*** Begin section ***

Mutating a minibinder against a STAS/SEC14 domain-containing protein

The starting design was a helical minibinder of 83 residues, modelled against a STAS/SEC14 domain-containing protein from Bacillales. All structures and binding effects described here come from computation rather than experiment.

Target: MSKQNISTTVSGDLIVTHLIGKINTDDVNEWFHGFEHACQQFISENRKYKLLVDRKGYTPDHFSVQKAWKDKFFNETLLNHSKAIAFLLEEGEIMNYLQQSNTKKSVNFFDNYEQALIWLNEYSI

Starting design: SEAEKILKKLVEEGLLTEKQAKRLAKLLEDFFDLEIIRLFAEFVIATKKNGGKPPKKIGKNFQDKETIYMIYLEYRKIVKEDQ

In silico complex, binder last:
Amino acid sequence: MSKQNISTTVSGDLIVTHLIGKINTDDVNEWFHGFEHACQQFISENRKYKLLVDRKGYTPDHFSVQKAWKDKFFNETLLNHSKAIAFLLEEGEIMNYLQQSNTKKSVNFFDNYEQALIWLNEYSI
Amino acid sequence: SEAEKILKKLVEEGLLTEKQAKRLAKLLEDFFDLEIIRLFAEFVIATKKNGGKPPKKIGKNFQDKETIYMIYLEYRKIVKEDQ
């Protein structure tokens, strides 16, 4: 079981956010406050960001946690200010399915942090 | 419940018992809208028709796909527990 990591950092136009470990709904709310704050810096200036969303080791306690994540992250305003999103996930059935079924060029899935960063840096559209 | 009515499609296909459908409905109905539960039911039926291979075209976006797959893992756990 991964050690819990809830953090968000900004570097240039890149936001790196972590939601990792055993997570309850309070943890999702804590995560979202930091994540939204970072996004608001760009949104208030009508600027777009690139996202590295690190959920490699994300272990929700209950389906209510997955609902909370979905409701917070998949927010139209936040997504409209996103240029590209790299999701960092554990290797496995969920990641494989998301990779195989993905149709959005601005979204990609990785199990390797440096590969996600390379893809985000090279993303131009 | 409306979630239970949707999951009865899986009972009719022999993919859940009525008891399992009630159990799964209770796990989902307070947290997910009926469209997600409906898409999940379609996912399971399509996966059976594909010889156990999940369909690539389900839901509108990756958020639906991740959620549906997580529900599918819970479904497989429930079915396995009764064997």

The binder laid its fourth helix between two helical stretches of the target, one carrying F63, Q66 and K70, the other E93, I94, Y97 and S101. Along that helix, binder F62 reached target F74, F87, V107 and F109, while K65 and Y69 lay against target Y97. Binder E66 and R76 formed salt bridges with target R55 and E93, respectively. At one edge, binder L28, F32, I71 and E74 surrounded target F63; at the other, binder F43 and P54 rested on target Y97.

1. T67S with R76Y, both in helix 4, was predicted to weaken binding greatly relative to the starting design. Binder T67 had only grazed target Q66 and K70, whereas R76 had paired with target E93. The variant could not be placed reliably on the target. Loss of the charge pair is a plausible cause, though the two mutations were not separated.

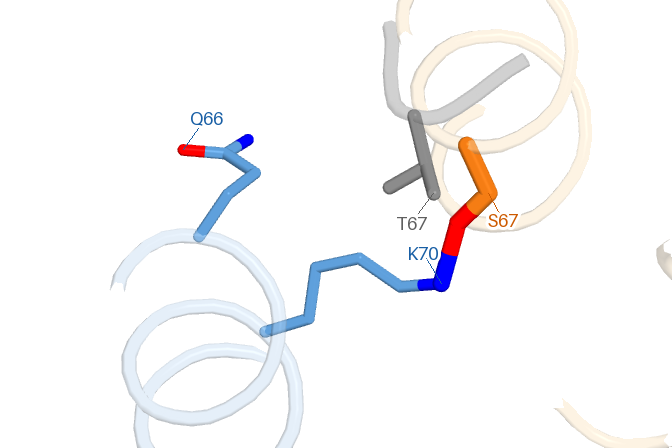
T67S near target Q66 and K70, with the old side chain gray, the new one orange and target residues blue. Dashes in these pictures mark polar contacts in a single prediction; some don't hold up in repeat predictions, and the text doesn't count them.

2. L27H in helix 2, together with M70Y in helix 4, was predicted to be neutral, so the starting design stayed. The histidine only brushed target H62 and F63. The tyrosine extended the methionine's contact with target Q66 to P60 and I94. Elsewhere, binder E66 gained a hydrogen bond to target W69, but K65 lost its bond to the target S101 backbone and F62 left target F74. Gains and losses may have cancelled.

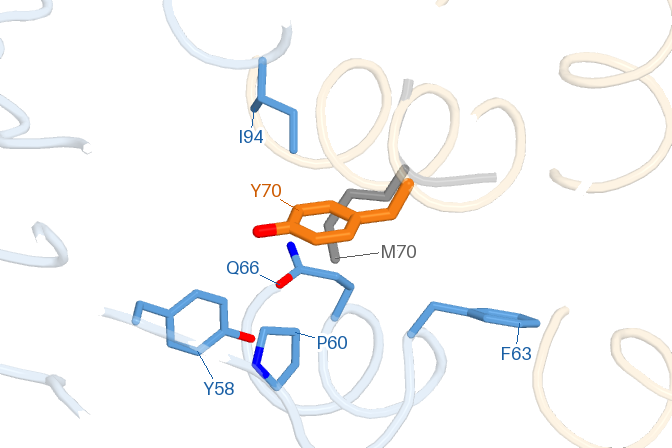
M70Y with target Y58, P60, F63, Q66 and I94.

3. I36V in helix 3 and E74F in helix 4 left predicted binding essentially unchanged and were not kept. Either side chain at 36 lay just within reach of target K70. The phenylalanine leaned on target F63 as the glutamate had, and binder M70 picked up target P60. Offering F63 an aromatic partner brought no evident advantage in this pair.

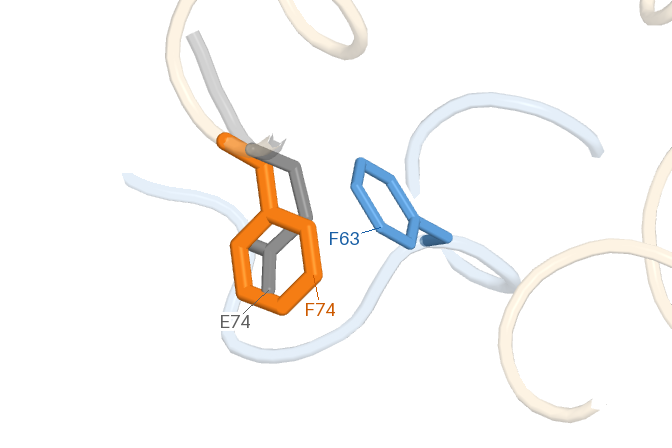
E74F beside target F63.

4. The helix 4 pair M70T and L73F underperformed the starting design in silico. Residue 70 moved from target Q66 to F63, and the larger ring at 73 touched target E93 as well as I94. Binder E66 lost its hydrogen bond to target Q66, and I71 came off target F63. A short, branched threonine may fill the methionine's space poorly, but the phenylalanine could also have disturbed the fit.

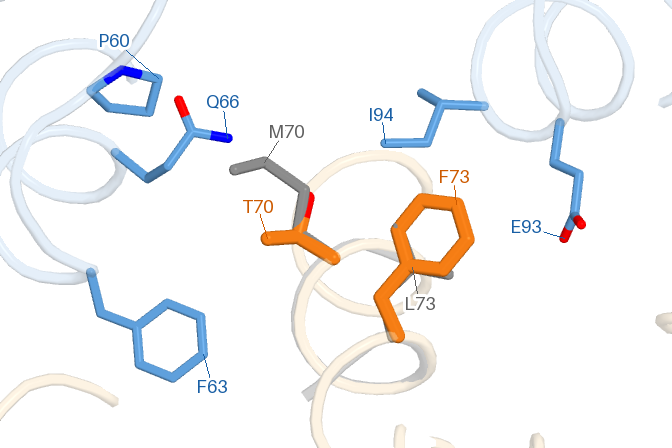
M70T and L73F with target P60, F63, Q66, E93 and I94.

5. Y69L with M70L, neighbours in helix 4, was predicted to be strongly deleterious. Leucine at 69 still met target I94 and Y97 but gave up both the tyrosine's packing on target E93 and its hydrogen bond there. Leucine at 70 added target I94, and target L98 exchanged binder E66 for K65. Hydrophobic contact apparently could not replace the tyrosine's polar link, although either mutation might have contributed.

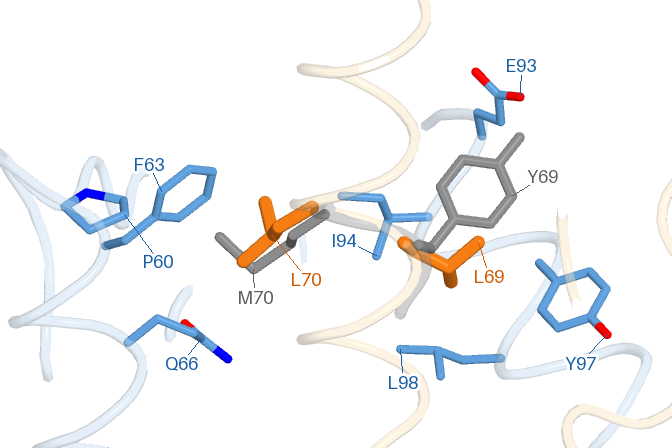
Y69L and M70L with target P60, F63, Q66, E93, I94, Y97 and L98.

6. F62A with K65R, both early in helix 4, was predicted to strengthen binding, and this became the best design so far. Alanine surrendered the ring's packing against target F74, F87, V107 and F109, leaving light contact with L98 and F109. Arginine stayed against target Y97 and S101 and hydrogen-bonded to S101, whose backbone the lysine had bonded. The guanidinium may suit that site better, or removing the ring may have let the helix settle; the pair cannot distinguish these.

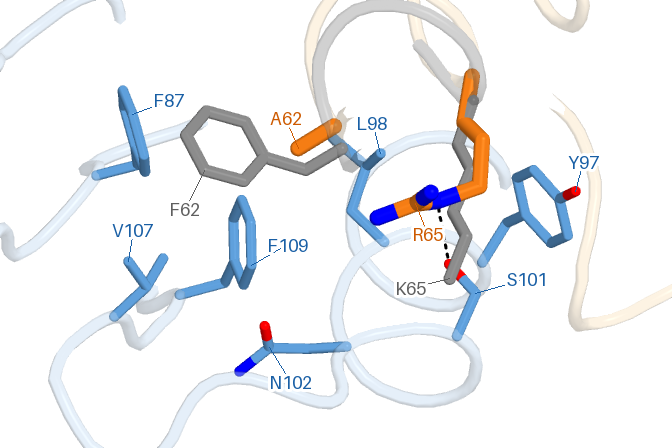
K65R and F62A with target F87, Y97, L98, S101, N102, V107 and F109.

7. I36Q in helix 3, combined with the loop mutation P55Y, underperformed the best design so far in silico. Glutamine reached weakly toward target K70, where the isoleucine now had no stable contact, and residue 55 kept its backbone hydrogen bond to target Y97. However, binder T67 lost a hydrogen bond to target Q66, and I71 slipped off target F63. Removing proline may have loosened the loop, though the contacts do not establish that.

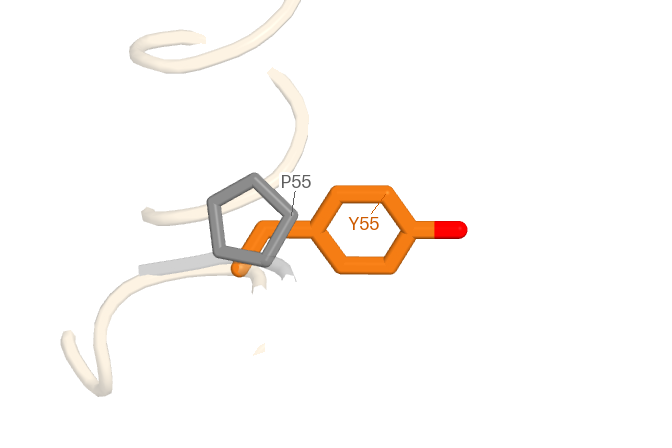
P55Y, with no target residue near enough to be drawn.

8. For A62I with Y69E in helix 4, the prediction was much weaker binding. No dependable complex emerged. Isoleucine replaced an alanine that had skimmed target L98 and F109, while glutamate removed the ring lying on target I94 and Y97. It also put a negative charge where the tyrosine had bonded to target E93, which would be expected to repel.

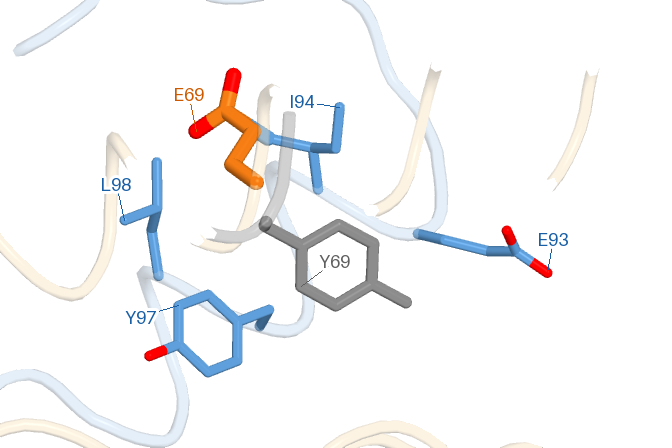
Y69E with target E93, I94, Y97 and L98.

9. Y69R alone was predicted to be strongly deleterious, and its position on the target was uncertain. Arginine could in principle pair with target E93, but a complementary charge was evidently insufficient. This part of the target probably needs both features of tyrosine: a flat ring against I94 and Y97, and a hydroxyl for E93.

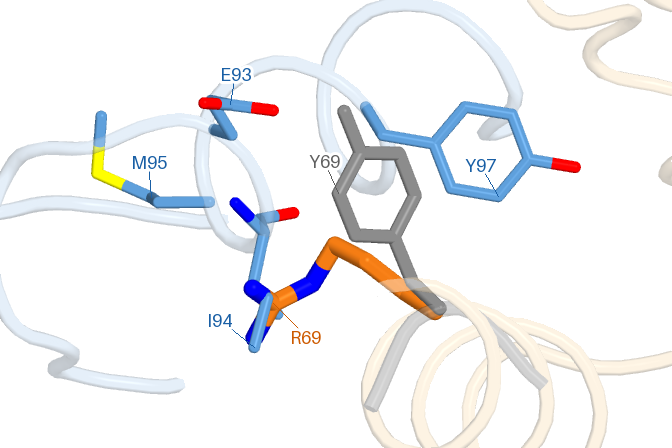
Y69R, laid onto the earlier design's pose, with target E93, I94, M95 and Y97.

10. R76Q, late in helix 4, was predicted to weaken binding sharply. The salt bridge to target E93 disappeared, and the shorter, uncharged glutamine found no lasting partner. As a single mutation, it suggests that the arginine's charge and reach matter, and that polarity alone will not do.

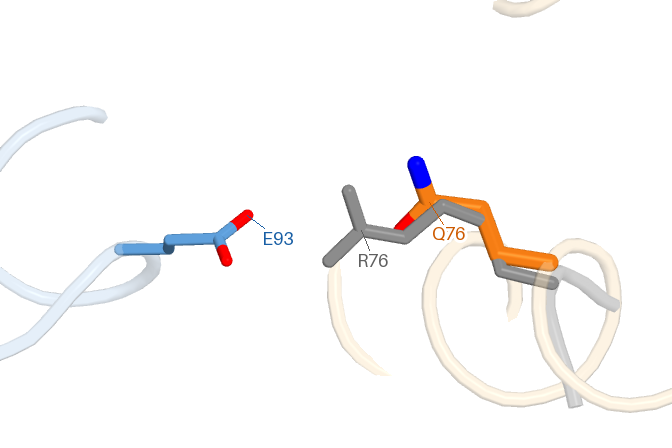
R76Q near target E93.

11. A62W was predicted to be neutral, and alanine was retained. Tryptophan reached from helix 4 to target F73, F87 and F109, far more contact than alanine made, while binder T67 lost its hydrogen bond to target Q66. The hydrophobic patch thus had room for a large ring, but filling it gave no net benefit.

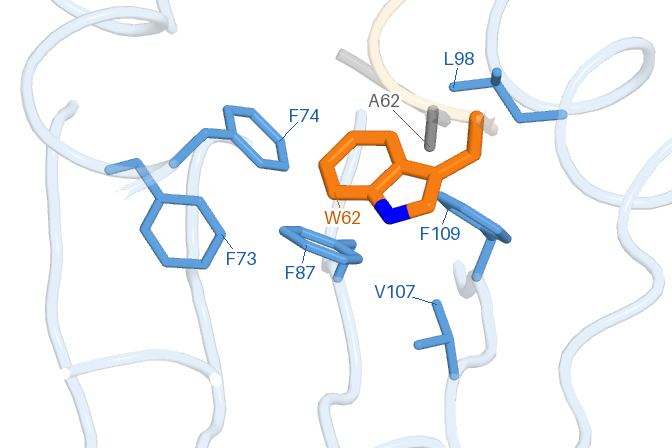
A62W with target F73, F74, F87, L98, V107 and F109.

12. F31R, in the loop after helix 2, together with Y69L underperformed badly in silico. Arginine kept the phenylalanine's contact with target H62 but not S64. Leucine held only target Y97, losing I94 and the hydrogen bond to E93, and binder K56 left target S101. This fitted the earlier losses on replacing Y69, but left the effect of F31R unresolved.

*** End section ***
*** Begin section ***

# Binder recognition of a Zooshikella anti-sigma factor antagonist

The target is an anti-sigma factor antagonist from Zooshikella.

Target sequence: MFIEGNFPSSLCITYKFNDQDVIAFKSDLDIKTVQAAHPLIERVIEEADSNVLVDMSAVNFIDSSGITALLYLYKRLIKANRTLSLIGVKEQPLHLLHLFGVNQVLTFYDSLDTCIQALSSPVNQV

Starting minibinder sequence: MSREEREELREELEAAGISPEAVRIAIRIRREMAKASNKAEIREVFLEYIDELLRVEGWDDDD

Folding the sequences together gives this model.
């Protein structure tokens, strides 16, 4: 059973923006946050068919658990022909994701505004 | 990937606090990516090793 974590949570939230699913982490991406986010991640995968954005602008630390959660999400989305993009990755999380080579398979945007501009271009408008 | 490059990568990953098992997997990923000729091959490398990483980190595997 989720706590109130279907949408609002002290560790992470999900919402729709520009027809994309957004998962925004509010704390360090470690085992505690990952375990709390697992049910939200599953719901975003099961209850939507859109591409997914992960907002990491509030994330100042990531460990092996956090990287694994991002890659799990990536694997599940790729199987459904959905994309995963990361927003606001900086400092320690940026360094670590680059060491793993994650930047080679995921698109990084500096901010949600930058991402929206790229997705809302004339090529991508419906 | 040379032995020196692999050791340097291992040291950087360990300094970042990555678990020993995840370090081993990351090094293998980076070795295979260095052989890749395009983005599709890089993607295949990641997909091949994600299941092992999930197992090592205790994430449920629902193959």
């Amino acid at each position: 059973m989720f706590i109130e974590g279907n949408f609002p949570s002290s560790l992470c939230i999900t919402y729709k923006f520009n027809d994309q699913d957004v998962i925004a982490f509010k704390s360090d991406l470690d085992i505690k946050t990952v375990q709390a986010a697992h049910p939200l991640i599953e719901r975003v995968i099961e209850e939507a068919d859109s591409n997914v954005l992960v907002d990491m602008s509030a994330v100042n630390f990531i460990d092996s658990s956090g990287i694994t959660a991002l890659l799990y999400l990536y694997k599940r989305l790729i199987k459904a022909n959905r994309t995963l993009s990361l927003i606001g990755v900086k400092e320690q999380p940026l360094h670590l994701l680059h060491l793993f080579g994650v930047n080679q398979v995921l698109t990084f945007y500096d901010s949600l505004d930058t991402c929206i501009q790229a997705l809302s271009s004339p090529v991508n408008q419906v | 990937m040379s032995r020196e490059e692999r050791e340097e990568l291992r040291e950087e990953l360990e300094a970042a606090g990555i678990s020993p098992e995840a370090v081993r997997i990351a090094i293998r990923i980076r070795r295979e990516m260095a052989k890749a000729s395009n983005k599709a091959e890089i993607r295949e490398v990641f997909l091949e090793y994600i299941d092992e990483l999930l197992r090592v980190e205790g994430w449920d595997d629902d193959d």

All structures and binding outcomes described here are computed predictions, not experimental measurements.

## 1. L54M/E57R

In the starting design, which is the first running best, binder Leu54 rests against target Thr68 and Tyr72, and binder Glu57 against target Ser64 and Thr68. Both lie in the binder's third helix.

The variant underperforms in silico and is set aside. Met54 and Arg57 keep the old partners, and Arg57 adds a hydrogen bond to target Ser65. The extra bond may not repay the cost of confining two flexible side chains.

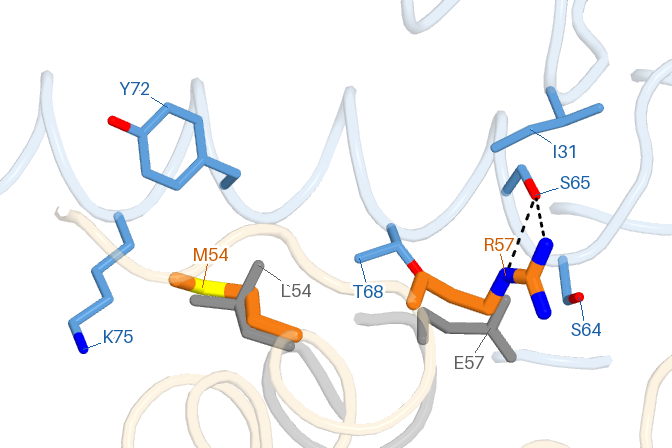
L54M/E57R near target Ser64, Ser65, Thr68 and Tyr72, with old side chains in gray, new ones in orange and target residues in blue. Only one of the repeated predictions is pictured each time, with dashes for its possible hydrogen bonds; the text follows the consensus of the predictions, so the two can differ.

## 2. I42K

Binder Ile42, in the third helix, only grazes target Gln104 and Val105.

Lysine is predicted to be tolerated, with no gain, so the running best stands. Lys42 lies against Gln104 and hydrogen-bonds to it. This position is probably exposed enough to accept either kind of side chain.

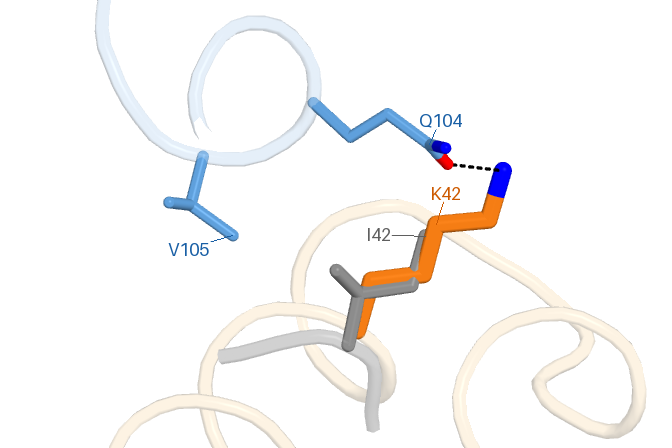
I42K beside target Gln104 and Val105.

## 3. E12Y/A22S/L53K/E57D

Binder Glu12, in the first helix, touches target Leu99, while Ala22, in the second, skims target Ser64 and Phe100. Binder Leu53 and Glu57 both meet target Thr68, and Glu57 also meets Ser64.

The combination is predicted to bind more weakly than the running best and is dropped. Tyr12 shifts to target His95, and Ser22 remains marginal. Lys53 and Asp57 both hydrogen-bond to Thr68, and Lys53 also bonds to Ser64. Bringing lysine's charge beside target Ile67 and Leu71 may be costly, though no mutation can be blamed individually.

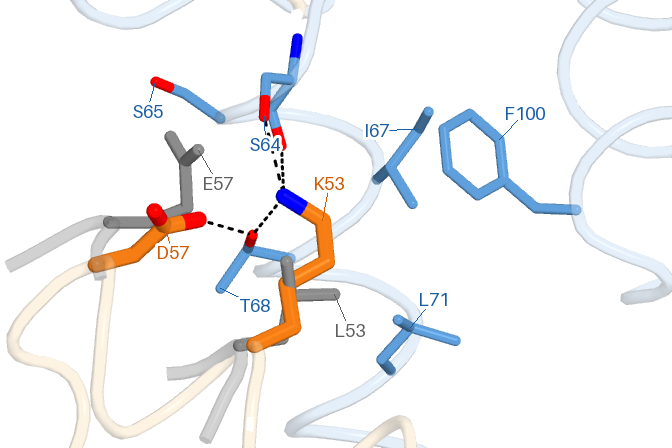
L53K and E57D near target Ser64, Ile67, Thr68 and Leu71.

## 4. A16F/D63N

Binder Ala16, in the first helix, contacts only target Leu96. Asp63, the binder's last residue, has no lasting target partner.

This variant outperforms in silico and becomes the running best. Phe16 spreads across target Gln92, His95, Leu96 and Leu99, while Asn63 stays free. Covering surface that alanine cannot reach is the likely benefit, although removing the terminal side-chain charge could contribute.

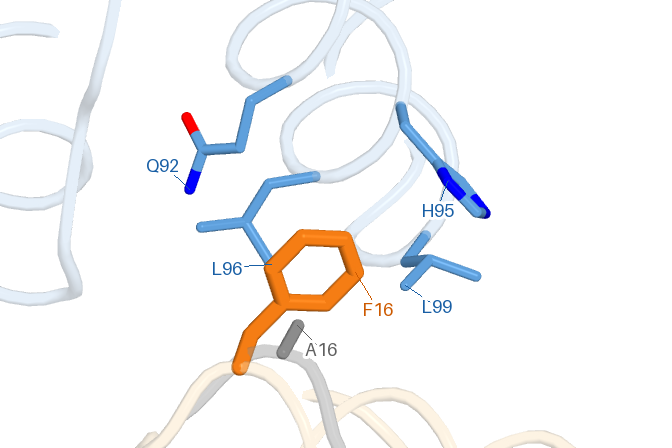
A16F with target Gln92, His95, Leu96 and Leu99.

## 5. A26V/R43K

*** End section ***

**Exercise description:**
Copy out the listing above from the line containing "## 3. E12Y/A22S/L53K/E57D" to the line containing "## 5. A26V/R43K", both included, exactly as written and minus the images.

**Result below:**
## 3. E12Y/A22S/L53K/E57D

Binder Glu12, in the first helix, touches target Leu99, while Ala22, in the second, skims target Ser64 and Phe100. Binder Leu53 and Glu57 both meet target Thr68, and Glu57 also meets Ser64.

The combination is predicted to bind more weakly than the running best and is dropped. Tyr12 shifts to target His95, and Ser22 remains marginal. Lys53 and Asp57 both hydrogen-bond to Thr68, and Lys53 also bonds to Ser64. Bringing lysine's charge beside target Ile67 and Leu71 may be costly, though no mutation can be blamed individually.

L53K and E57D near target Ser64, Ile67, Thr68 and Leu71.

## 4. A16F/D63N

Binder Ala16, in the first helix, contacts only target Leu96. Asp63, the binder's last residue, has no lasting target partner.

This variant outperforms in silico and becomes the running best. Phe16 spreads across target Gln92, His95, Leu96 and Leu99, while Asn63 stays free. Covering surface that alanine cannot reach is the likely benefit, although removing the terminal side-chain charge could contribute.

A16F with target Gln92, His95, Leu96 and Leu99.

## 5. A26V/R43K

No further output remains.